Just how perfect are these clubs, though? Is there really nothing to criticize? If member of these clubs and societies are all friends, have the same committee members, and the same general members, they tend towards a specific bubble of values. Metcalfe told me that Leisure has the Social Vice President for Science Union, the President of PHAC, the music Vice President of EMAS and the Vice President of Zoology on their committee as generals:
“…so there is a lot of networking there… My best mates are in Science Union and UEC and from a club perspective, SU and UEC have just always been close with Leisure, we always help each other out.”
This was in response to a question on why Arts Union seemed conspicuously absent from a fresher social outreach program she conducted through Leisure during the first 3 weeks of semester that included Science Union, UEC, ECOMS, EMAS and Sober. She (and Leisure in general) doesn’t have any real ties to AU – understandable, but with nearly every FacSoc represented, it’s hard to believe there was not even an attempt to reach out to Arts Union.

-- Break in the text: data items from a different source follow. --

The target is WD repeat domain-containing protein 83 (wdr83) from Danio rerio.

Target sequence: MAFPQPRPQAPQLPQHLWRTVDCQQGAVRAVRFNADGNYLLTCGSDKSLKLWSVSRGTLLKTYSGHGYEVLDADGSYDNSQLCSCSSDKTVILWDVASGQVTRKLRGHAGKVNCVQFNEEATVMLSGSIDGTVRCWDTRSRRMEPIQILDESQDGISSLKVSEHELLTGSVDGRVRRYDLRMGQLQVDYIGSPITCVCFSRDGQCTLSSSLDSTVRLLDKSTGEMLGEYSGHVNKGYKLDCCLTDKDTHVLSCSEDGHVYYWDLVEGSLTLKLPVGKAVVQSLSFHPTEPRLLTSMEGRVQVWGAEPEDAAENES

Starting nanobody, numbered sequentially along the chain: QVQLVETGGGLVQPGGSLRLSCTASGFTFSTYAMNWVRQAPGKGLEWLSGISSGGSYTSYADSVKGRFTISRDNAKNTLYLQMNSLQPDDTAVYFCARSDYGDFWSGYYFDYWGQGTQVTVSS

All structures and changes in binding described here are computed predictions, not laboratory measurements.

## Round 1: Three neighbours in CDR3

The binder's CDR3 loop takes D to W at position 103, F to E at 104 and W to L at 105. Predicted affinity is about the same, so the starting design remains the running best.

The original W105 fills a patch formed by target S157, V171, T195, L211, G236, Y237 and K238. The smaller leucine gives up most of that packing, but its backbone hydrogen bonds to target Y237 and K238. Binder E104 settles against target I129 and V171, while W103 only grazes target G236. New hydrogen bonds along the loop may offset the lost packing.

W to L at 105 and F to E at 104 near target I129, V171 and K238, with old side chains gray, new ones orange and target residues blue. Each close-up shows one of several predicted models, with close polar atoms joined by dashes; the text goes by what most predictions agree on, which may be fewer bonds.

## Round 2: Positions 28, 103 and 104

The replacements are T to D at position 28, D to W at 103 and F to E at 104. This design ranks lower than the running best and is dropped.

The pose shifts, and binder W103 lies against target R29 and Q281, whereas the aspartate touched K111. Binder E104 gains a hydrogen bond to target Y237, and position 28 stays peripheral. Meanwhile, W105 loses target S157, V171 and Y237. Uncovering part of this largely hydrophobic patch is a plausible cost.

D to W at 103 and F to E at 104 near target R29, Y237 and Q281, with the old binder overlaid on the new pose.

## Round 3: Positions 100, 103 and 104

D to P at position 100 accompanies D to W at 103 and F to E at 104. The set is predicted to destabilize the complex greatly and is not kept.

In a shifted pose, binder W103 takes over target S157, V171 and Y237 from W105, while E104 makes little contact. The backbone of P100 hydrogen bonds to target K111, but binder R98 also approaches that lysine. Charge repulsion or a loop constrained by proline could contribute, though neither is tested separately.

The same crossover that allows these clubs to network and help one another can also create an environment where they are unapproachably cliquey, and hard or impossible to get accepted into if you don’t share similar views or lifestyles. “I’m a third year, but no one knows me,” an Economics student complained to me, expanding by saying even though she’s tried to fit in at events, ECOMS only want big first year numbers, and if you don’t get in at the beginning, they don’t care. This is not to suggest that there shouldn’t be friendships and connections between clubs and societies, or that such connections aren’t necessary – it’s simply important to note which clubs tend to stick together, even to the point of (perhaps unknowingly) ostracizing students and other FacSocs, through an overly clique based committee that is further entrenched by current election rules. They also lack a strong and proactive political voice – Arts Union at least responds to things like the UWA restructure. The students need someone to stand up for them to a lazy, secretive and, yes, also cliquey Guild committee that enforce shady decisions on students and clubs (like the room debacle) and refuse to actually stand up to UWA on important issues that decrease the quality of our education.
This resistance needs to come from our FacSocs specifically, and it needs to come not just when it suits them, like when their common rooms are taken away. Whether the Save Campus Culture page will also push for this kind of pro-student engagement, or stays a loosely defined, reactionary establishment, remains to be seen.